(Records from a data source)

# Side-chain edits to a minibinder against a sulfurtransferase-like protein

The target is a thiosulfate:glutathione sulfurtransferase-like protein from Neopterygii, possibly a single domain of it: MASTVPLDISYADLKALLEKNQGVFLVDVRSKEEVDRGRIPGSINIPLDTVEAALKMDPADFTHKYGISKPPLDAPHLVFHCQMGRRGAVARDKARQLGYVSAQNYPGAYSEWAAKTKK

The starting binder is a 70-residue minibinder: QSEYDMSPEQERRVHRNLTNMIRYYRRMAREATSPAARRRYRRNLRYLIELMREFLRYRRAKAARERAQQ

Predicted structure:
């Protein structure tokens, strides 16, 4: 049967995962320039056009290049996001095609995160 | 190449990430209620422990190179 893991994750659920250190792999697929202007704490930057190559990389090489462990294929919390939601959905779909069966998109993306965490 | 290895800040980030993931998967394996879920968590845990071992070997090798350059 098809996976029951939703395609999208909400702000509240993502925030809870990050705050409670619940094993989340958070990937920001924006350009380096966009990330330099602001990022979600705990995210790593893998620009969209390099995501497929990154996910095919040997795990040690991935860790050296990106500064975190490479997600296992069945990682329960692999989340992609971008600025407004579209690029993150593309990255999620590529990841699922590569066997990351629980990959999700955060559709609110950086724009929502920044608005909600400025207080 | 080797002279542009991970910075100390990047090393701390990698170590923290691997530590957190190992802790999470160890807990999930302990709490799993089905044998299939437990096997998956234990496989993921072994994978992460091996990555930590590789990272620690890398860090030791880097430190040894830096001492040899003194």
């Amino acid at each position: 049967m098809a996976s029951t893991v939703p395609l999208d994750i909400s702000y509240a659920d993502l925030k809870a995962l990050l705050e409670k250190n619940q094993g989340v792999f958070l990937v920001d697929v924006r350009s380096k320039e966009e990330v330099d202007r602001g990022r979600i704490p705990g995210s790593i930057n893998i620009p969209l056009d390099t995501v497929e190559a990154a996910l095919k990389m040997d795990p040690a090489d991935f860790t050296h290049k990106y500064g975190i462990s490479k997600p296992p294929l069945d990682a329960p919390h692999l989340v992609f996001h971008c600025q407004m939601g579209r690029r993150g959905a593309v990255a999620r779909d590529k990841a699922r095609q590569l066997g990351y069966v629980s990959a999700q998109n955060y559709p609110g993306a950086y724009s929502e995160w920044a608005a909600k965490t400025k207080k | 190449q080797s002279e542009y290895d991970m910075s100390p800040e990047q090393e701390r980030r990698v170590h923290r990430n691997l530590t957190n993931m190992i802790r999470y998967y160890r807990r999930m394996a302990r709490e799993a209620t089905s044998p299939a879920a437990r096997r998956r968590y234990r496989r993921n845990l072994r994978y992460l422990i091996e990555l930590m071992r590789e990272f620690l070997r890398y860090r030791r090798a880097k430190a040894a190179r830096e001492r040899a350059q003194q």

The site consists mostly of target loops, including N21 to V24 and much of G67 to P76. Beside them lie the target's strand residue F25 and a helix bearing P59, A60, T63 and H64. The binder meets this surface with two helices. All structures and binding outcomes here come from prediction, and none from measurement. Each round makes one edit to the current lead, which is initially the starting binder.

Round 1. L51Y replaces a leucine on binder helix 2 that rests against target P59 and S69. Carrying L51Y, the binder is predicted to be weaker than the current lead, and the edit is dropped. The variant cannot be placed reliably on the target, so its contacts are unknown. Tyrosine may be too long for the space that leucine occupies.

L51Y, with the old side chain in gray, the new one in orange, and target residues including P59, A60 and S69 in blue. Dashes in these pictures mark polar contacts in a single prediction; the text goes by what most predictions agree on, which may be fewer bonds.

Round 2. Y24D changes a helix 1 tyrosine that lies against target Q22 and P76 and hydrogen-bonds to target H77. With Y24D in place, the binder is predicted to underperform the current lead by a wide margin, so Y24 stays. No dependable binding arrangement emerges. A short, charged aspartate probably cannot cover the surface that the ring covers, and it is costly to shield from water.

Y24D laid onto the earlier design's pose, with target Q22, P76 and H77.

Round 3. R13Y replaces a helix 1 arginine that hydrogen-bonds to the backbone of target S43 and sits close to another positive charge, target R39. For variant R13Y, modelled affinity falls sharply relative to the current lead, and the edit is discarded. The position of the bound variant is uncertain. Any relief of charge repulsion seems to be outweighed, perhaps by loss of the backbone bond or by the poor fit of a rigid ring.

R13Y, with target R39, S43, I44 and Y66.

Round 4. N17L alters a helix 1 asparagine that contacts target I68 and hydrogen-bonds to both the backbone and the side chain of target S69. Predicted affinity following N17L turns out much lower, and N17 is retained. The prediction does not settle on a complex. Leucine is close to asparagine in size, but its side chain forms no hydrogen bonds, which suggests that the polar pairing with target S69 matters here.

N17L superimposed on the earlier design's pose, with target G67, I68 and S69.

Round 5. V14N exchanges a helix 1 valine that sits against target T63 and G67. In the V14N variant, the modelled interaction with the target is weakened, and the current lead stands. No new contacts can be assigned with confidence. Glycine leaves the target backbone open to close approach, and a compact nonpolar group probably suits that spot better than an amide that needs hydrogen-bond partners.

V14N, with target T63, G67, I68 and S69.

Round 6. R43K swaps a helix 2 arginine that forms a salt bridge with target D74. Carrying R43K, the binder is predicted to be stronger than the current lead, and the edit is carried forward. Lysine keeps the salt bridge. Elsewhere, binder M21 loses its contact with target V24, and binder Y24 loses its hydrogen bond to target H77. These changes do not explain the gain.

**The problem**
Reproduce the data shown above exactly, including every line.

**Your response**
# Side-chain edits to a minibinder against a sulfurtransferase-like protein

The target is a thiosulfate:glutathione sulfurtransferase-like protein from Neopterygii, possibly a single domain of it: MASTVPLDISYADLKALLEKNQGVFLVDVRSKEEVDRGRIPGSINIPLDTVEAALKMDPADFTHKYGISKPPLDAPHLVFHCQMGRRGAVARDKARQLGYVSAQNYPGAYSEWAAKTKK

The starting binder is a 70-residue minibinder: QSEYDMSPEQERRVHRNLTNMIRYYRRMAREATSPAARRRYRRNLRYLIELMREFLRYRRAKAARERAQQ

Predicted structure:
């Protein structure tokens, strides 16, 4: 049967995962320039056009290049996001095609995160 | 190449990430209620422990190179 893991994750659920250190792999697929202007704490930057190559990389090489462990294929919390939601959905779909069966998109993306965490 | 290895800040980030993931998967394996879920968590845990071992070997090798350059 098809996976029951939703395609999208909400702000509240993502925030809870990050705050409670619940094993989340958070990937920001924006350009380096966009990330330099602001990022979600705990995210790593893998620009969209390099995501497929990154996910095919040997795990040690991935860790050296990106500064975190490479997600296992069945990682329960692999989340992609971008600025407004579209690029993150593309990255999620590529990841699922590569066997990351629980990959999700955060559709609110950086724009929502920044608005909600400025207080 | 080797002279542009991970910075100390990047090393701390990698170590923290691997530590957190190992802790999470160890807990999930302990709490799993089905044998299939437990096997998956234990496989993921072994994978992460091996990555930590590789990272620690890398860090030791880097430190040894830096001492040899003194």
């Amino acid at each position: 049967m098809a996976s029951t893991v939703p395609l999208d994750i909400s702000y509240a659920d993502l925030k809870a995962l990050l705050e409670k250190n619940q094993g989340v792999f958070l990937v920001d697929v924006r350009s380096k320039e966009e990330v330099d202007r602001g990022r979600i704490p705990g995210s790593i930057n893998i620009p969209l056009d390099t995501v497929e190559a990154a996910l095919k990389m040997d795990p040690a090489d991935f860790t050296h290049k990106y500064g975190i462990s490479k997600p296992p294929l069945d990682a329960p919390h692999l989340v992609f996001h971008c600025q407004m939601g579209r690029r993150g959905a593309v990255a999620r779909d590529k990841a699922r095609q590569l066997g990351y069966v629980s990959a999700q998109n955060y559709p609110g993306a950086y724009s929502e995160w920044a608005a909600k965490t400025k207080k | 190449q080797s002279e542009y290895d991970m910075s100390p800040e990047q090393e701390r980030r990698v170590h923290r990430n691997l530590t957190n993931m190992i802790r999470y998967y160890r807990r999930m394996a302990r709490e799993a209620t089905s044998p299939a879920a437990r096997r998956r968590y234990r496989r993921n845990l072994r994978y992460l422990i091996e990555l930590m071992r590789e990272f620690l070997r890398y860090r030791r090798a880097k430190a040894a190179r830096e001492r040899a350059q003194q």

The site consists mostly of target loops, including N21 to V24 and much of G67 to P76. Beside them lie the target's strand residue F25 and a helix bearing P59, A60, T63 and H64. The binder meets this surface with two helices. All structures and binding outcomes here come from prediction, and none from measurement. Each round makes one edit to the current lead, which is initially the starting binder.

Round 1. L51Y replaces a leucine on binder helix 2 that rests against target P59 and S69. Carrying L51Y, the binder is predicted to be weaker than the current lead, and the edit is dropped. The variant cannot be placed reliably on the target, so its contacts are unknown. Tyrosine may be too long for the space that leucine occupies.

L51Y, with the old side chain in gray, the new one in orange, and target residues including P59, A60 and S69 in blue. Dashes in these pictures mark polar contacts in a single prediction; the text goes by what most predictions agree on, which may be fewer bonds.

Round 2. Y24D changes a helix 1 tyrosine that lies against target Q22 and P76 and hydrogen-bonds to target H77. With Y24D in place, the binder is predicted to underperform the current lead by a wide margin, so Y24 stays. No dependable binding arrangement emerges. A short, charged aspartate probably cannot cover the surface that the ring covers, and it is costly to shield from water.

Y24D laid onto the earlier design's pose, with target Q22, P76 and H77.

Round 3. R13Y replaces a helix 1 arginine that hydrogen-bonds to the backbone of target S43 and sits close to another positive charge, target R39. For variant R13Y, modelled affinity falls sharply relative to the current lead, and the edit is discarded. The position of the bound variant is uncertain. Any relief of charge repulsion seems to be outweighed, perhaps by loss of the backbone bond or by the poor fit of a rigid ring.

R13Y, with target R39, S43, I44 and Y66.

Round 4. N17L alters a helix 1 asparagine that contacts target I68 and hydrogen-bonds to both the backbone and the side chain of target S69. Predicted affinity following N17L turns out much lower, and N17 is retained. The prediction does not settle on a complex. Leucine is close to asparagine in size, but its side chain forms no hydrogen bonds, which suggests that the polar pairing with target S69 matters here.

N17L superimposed on the earlier design's pose, with target G67, I68 and S69.

Round 5. V14N exchanges a helix 1 valine that sits against target T63 and G67. In the V14N variant, the modelled interaction with the target is weakened, and the current lead stands. No new contacts can be assigned with confidence. Glycine leaves the target backbone open to close approach, and a compact nonpolar group probably suits that spot better than an amide that needs hydrogen-bond partners.

V14N, with target T63, G67, I68 and S69.

Round 6. R43K swaps a helix 2 arginine that forms a salt bridge with target D74. Carrying R43K, the binder is predicted to be stronger than the current lead, and the edit is carried forward. Lysine keeps the salt bridge. Elsewhere, binder M21 loses its contact with target V24, and binder Y24 loses its hydrogen bond to target H77. These changes do not explain the gain.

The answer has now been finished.